Empiezas a visitar compañeros en la enfermería, algunos con una afección leve, otro con unas que demoran un poco más en curar, otros que fallecen por las heridas y los que a mi parecer son los peores, los que quedan amputados o incapacitados de alguna forma para el resto de sus vidas.
Muchos desean salir de acá, pero nunca de esa forma, es preferible morir, aunque el hecho de pensar en el dolor de los familiares que están al otro lado del mundo tan ajenos a lo que realmente sucede acá, es realmente tormentoso.

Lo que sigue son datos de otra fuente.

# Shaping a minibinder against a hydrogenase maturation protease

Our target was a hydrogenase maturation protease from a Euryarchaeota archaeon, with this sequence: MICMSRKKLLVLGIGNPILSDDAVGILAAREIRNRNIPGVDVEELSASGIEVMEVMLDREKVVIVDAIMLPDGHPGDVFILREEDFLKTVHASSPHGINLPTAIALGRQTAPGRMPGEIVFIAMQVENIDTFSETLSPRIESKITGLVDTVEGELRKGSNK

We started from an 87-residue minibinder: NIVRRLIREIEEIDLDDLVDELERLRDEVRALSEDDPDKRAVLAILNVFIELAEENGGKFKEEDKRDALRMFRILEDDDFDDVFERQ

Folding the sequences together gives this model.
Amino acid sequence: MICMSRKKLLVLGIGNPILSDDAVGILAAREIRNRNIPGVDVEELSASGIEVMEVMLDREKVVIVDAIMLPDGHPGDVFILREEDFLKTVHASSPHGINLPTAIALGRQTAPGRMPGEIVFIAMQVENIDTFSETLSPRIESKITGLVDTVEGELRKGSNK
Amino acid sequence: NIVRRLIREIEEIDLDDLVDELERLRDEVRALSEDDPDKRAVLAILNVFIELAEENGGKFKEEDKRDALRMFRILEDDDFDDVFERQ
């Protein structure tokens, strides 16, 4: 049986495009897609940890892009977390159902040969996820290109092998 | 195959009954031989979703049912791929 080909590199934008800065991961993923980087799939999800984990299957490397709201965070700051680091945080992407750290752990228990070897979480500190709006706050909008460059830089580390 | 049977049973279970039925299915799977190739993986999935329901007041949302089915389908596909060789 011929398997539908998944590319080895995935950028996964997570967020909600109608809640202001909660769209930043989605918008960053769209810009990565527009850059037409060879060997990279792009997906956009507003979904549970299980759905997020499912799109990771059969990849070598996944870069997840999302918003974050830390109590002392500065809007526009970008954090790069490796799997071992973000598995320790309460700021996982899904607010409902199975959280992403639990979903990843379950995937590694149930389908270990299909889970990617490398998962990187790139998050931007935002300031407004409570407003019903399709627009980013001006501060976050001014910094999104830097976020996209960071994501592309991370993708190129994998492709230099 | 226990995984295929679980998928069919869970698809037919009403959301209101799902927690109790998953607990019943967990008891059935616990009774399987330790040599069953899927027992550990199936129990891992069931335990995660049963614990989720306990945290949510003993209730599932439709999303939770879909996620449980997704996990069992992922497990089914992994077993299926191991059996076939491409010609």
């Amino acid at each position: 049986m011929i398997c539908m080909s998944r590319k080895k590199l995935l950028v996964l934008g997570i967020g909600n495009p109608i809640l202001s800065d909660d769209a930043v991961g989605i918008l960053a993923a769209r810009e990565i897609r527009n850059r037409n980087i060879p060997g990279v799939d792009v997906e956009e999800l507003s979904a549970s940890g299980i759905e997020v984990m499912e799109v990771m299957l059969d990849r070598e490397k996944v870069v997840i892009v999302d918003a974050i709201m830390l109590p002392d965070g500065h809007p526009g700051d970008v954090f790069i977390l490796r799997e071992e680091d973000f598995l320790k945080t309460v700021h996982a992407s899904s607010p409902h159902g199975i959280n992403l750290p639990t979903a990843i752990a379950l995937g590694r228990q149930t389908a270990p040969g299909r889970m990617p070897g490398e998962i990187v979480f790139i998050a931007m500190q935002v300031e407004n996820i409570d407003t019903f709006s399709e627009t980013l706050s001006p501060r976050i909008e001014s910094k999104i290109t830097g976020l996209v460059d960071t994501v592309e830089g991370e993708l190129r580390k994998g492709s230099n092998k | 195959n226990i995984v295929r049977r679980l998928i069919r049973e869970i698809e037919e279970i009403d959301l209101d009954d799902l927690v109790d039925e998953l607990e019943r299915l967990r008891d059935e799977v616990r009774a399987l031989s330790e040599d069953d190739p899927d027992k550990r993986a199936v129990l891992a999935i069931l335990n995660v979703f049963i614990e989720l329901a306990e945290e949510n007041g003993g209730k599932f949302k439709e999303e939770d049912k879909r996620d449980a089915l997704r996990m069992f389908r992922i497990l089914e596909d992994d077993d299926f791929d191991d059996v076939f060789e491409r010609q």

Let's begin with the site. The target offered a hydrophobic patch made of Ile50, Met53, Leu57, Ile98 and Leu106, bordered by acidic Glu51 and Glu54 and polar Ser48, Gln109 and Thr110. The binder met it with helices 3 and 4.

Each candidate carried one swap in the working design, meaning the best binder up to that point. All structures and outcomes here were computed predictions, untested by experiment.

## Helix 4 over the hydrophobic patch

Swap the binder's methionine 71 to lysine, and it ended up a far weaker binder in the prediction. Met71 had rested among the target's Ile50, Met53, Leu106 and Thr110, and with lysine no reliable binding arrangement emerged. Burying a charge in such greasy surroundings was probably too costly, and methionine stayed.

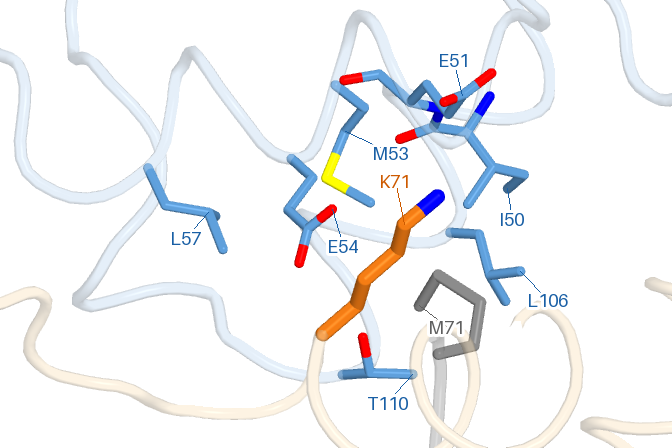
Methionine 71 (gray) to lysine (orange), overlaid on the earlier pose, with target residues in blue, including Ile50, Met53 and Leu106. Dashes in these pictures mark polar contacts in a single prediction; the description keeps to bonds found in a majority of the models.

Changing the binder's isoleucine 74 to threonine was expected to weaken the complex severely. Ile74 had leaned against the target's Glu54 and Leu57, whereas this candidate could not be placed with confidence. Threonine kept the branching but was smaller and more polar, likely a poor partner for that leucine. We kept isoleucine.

Después de un año bajo la zozobra constante, a mi escuadrón le corresponde tener su permiso para volver durante un corto tiempo a casa. Dicen que ese tiempo es bueno porque se recargan energías, pero la verdad es que no tengo ganas de ir a casa… no considero que vaya a recargar energías, sino que más bien les transmitiría un poco de esta oscuridad a mis padres, por eso no acepté el permiso.
Ahora estoy prácticamente solo, sin mis compañeros de escuadra. No estoy saliendo a combate porque precisamente no deberíamos estar acá, así que parezco un soldado errante por todo el campamento y ayudo en cualquier cosa que me requieran.

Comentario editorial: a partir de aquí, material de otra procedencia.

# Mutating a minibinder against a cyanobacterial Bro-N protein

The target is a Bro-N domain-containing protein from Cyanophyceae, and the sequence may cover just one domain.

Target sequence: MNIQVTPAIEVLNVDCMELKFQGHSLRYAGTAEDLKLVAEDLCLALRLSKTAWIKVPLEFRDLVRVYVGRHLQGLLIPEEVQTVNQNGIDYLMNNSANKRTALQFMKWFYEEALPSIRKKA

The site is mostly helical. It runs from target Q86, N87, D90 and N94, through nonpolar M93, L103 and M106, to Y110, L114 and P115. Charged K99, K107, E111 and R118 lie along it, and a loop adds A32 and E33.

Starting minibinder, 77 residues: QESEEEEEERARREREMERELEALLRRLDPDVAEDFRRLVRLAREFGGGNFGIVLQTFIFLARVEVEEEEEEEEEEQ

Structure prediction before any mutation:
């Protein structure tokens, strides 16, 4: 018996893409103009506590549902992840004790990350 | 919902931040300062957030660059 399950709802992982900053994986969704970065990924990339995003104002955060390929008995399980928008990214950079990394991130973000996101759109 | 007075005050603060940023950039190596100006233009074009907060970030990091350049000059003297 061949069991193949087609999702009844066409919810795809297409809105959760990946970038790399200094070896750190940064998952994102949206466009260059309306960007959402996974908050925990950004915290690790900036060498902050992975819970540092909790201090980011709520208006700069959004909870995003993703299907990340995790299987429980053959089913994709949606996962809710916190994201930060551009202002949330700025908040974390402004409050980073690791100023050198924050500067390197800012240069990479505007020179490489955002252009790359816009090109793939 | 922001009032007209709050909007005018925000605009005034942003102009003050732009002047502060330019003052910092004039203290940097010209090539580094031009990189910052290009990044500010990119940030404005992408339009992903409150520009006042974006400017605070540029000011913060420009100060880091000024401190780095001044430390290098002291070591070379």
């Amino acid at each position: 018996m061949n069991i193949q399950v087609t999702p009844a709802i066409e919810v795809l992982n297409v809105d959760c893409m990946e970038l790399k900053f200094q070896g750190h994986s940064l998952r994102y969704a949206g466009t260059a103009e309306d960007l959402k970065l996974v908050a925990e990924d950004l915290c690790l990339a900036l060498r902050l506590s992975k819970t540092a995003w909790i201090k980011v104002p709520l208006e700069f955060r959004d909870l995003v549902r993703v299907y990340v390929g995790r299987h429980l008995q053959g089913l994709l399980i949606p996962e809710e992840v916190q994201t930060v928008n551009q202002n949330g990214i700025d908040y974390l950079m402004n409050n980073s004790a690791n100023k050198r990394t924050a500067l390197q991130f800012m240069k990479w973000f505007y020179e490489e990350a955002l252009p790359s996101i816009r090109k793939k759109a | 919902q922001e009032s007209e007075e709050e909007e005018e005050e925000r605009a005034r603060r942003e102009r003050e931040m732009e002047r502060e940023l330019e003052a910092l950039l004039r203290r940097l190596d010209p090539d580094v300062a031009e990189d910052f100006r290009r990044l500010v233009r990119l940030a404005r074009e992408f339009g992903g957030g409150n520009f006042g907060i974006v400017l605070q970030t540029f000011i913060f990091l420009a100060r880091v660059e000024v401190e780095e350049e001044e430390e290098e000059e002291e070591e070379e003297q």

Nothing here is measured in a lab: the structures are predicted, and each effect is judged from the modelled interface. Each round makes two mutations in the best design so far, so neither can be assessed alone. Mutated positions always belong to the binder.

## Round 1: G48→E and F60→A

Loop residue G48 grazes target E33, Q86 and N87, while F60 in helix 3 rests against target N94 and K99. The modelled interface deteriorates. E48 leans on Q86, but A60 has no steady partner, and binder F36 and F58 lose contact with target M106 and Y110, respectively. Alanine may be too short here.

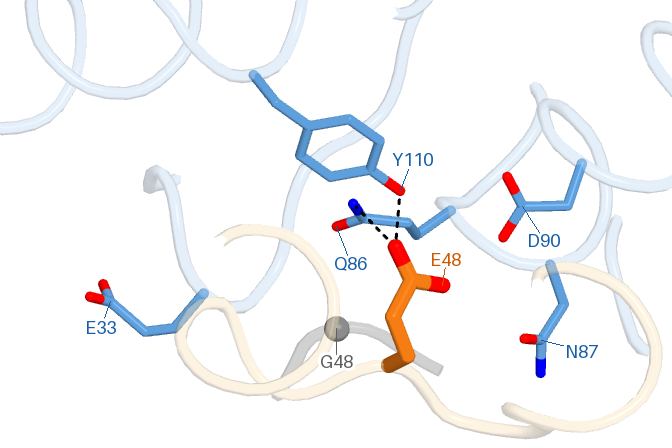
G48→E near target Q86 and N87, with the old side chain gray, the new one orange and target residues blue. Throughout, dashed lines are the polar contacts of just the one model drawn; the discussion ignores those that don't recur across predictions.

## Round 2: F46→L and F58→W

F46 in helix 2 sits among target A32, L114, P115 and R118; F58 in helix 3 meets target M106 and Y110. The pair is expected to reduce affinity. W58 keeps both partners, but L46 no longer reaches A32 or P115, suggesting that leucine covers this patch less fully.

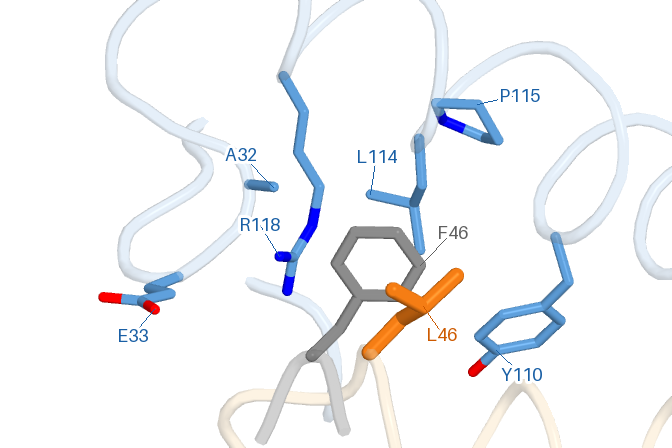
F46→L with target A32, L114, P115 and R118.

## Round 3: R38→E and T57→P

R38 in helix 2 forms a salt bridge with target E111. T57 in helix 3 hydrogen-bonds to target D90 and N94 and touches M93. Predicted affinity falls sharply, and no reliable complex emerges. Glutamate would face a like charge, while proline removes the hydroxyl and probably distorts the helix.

Hoy llega un nuevo grupo de soldados y me delegan ser parte del entrenamiento, así que estoy pendiente del momento en que el avión aterrice en el aeropuerto y después sean trasladados al campamento.
Cuando llega un grupo de aproximadamente veinte personas, me doy cuenta de que son muy jóvenes todos o al menos la mayoría. Uno de los hombres más jóvenes resalta en el grupo y es porque está sonriente, habla con todos… realmente es muy sociable. La verdad no sé qué pensar al respecto, la verdad espero que esa jovialidad no la pierda, hasta me da un poco de envidia.
Después de entregarles su indumentaria, les digo a qué escuadra fueron asignados y que vayan a dejar sus implementos en la tienda de campaña que les corresponde. Después de eso los espero para empezar inmediatamente el entrenamiento.
Todo es la misma rutina que tuve y a la que me acoplé muy bien, así que se me facilita ayudarle al coronel con el entrenamiento. Después de terminar es hora de ir al comedor para la cena.
Estoy sentado en una mesa solo, cuando de repente aquel joven alegre se sienta y me saluda alegra.
— Hola, mucho gusto. Mi nombre es James Stwart— estira la mano a lo que respondo y me apresuro a pasar la comida que tengo en la boca.
— Hola, es un placer. Yo soy Chase Moore— le respondo y tomo un poco de líquido.
Sin darme cuenta estamos sumidos en una conversación amena y hace más de un año no me sentía tan a gusto con alguien. Nos despedimos y quedamos en vernos mañana para continuar el entrenamiento mañana.
Entro a mi tienda de campaña, me dirijo a mi cama y me sorprendo al ver a mi compañero de camarote… ahí está James, recostado sobre la cama sin destender y con una fotografía de su familia en la mano.
— ¡Hola! — le digo al tiempo que con mi mano se pego en el hombro, llamando su atención.
— Jajaja, hola— me responde risueño.
Desde ese momento empieza una amistad entre nosotros, además que quedamos en la misma escuadra.
Debo admitir que al inicio al verlo tan jovial y divertido no le veía gran futuro en el ejército, pero me tuve que tragar mis pensamientos y palabras al verlo sobresalir a mi lado. Ahora yo soy el primero al mando en la escuadra y él es el segundo al mando.